> To do
Transcribe each of the records below exactly, excluding all pictures.

= Beginning of Section =

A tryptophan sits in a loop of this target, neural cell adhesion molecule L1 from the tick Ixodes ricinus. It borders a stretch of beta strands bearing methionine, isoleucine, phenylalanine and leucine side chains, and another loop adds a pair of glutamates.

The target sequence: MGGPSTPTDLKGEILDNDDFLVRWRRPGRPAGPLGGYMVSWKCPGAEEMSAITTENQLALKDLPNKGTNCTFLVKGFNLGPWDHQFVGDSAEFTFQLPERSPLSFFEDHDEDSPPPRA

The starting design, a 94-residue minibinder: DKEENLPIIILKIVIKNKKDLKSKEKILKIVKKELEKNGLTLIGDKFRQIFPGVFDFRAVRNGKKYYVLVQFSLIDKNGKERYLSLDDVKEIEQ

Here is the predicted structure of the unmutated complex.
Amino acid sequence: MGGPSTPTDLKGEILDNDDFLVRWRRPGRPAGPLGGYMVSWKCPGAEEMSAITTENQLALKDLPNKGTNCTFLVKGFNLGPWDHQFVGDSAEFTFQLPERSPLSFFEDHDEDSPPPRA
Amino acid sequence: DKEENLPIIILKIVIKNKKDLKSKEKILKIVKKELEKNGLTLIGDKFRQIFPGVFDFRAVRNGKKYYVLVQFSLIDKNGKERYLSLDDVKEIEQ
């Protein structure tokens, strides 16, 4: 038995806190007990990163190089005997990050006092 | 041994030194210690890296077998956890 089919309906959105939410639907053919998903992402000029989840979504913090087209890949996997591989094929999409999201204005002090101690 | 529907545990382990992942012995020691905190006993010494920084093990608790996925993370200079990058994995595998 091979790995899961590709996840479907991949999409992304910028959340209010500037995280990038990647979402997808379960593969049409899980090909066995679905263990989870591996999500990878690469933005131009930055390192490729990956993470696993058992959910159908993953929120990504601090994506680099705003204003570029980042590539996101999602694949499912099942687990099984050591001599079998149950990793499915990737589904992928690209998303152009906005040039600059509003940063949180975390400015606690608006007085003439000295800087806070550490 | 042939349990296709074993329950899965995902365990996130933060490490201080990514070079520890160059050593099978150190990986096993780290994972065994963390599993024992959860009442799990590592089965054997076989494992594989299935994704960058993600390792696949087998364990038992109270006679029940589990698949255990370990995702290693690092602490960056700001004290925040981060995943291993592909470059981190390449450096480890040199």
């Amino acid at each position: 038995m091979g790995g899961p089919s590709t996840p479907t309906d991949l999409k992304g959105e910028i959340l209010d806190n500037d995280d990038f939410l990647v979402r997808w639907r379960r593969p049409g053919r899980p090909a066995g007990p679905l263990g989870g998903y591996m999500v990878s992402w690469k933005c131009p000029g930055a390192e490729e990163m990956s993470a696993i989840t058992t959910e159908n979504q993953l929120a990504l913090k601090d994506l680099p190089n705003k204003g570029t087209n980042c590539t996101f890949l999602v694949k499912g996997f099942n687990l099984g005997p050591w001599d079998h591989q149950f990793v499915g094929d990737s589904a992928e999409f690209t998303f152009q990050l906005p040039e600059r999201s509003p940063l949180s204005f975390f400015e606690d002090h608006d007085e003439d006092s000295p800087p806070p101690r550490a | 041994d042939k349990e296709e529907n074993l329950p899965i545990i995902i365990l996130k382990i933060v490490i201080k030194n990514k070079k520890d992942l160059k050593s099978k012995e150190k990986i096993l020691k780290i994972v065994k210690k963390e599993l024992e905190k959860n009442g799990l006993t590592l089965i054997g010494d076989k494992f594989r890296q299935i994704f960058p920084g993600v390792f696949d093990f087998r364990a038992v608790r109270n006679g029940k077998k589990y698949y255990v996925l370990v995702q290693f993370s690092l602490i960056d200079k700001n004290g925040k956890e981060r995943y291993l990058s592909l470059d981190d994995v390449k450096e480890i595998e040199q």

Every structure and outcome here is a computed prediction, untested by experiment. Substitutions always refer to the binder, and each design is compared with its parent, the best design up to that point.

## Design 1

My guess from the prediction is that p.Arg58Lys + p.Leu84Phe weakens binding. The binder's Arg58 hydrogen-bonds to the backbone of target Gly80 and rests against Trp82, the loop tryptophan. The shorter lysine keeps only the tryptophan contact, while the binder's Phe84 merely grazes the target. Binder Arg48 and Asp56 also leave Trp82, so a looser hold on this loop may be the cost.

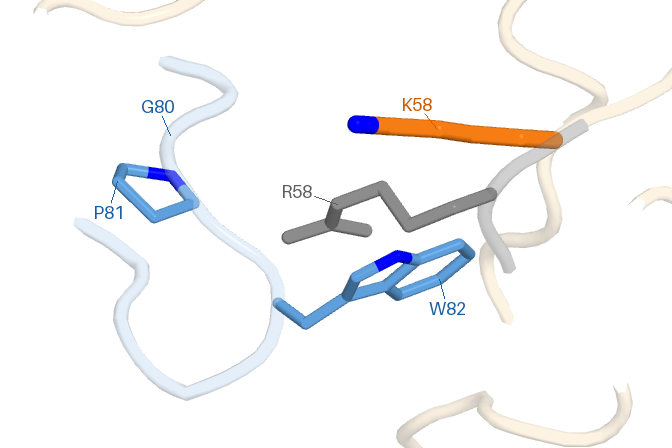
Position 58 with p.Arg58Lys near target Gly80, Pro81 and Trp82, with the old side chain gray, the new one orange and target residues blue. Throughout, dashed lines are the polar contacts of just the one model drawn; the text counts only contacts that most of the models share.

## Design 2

= End of Section =

> Answer
A tryptophan sits in a loop of this target, neural cell adhesion molecule L1 from the tick Ixodes ricinus. It borders a stretch of beta strands bearing methionine, isoleucine, phenylalanine and leucine side chains, and another loop adds a pair of glutamates.

The target sequence: MGGPSTPTDLKGEILDNDDFLVRWRRPGRPAGPLGGYMVSWKCPGAEEMSAITTENQLALKDLPNKGTNCTFLVKGFNLGPWDHQFVGDSAEFTFQLPERSPLSFFEDHDEDSPPPRA

The starting design, a 94-residue minibinder: DKEENLPIIILKIVIKNKKDLKSKEKILKIVKKELEKNGLTLIGDKFRQIFPGVFDFRAVRNGKKYYVLVQFSLIDKNGKERYLSLDDVKEIEQ

Here is the predicted structure of the unmutated complex.
Amino acid sequence: MGGPSTPTDLKGEILDNDDFLVRWRRPGRPAGPLGGYMVSWKCPGAEEMSAITTENQLALKDLPNKGTNCTFLVKGFNLGPWDHQFVGDSAEFTFQLPERSPLSFFEDHDEDSPPPRA
Amino acid sequence: DKEENLPIIILKIVIKNKKDLKSKEKILKIVKKELEKNGLTLIGDKFRQIFPGVFDFRAVRNGKKYYVLVQFSLIDKNGKERYLSLDDVKEIEQ
């Protein structure tokens, strides 16, 4: 038995806190007990990163190089005997990050006092 | 041994030194210690890296077998956890 089919309906959105939410639907053919998903992402000029989840979504913090087209890949996997591989094929999409999201204005002090101690 | 529907545990382990992942012995020691905190006993010494920084093990608790996925993370200079990058994995595998 091979790995899961590709996840479907991949999409992304910028959340209010500037995280990038990647979402997808379960593969049409899980090909066995679905263990989870591996999500990878690469933005131009930055390192490729990956993470696993058992959910159908993953929120990504601090994506680099705003204003570029980042590539996101999602694949499912099942687990099984050591001599079998149950990793499915990737589904992928690209998303152009906005040039600059509003940063949180975390400015606690608006007085003439000295800087806070550490 | 042939349990296709074993329950899965995902365990996130933060490490201080990514070079520890160059050593099978150190990986096993780290994972065994963390599993024992959860009442799990590592089965054997076989494992594989299935994704960058993600390792696949087998364990038992109270006679029940589990698949255990370990995702290693690092602490960056700001004290925040981060995943291993592909470059981190390449450096480890040199």
């Amino acid at each position: 038995m091979g790995g899961p089919s590709t996840p479907t309906d991949l999409k992304g959105e910028i959340l209010d806190n500037d995280d990038f939410l990647v979402r997808w639907r379960r593969p049409g053919r899980p090909a066995g007990p679905l263990g989870g998903y591996m999500v990878s992402w690469k933005c131009p000029g930055a390192e490729e990163m990956s993470a696993i989840t058992t959910e159908n979504q993953l929120a990504l913090k601090d994506l680099p190089n705003k204003g570029t087209n980042c590539t996101f890949l999602v694949k499912g996997f099942n687990l099984g005997p050591w001599d079998h591989q149950f990793v499915g094929d990737s589904a992928e999409f690209t998303f152009q990050l906005p040039e600059r999201s509003p940063l949180s204005f975390f400015e606690d002090h608006d007085e003439d006092s000295p800087p806070p101690r550490a | 041994d042939k349990e296709e529907n074993l329950p899965i545990i995902i365990l996130k382990i933060v490490i201080k030194n990514k070079k520890d992942l160059k050593s099978k012995e150190k990986i096993l020691k780290i994972v065994k210690k963390e599993l024992e905190k959860n009442g799990l006993t590592l089965i054997g010494d076989k494992f594989r890296q299935i994704f960058p920084g993600v390792f696949d093990f087998r364990a038992v608790r109270n006679g029940k077998k589990y698949y255990v996925l370990v995702q290693f993370s690092l602490i960056d200079k700001n004290g925040k956890e981060r995943y291993l990058s592909l470059d981190d994995v390449k450096e480890i595998e040199q």

Every structure and outcome here is a computed prediction, untested by experiment. Substitutions always refer to the binder, and each design is compared with its parent, the best design up to that point.

## Design 1

My guess from the prediction is that p.Arg58Lys + p.Leu84Phe weakens binding. The binder's Arg58 hydrogen-bonds to the backbone of target Gly80 and rests against Trp82, the loop tryptophan. The shorter lysine keeps only the tryptophan contact, while the binder's Phe84 merely grazes the target. Binder Arg48 and Asp56 also leave Trp82, so a looser hold on this loop may be the cost.

Position 58 with p.Arg58Lys near target Gly80, Pro81 and Trp82, with the old side chain gray, the new one orange and target residues blue. Throughout, dashed lines are the polar contacts of just the one model drawn; the text counts only contacts that most of the models share.

## Design 2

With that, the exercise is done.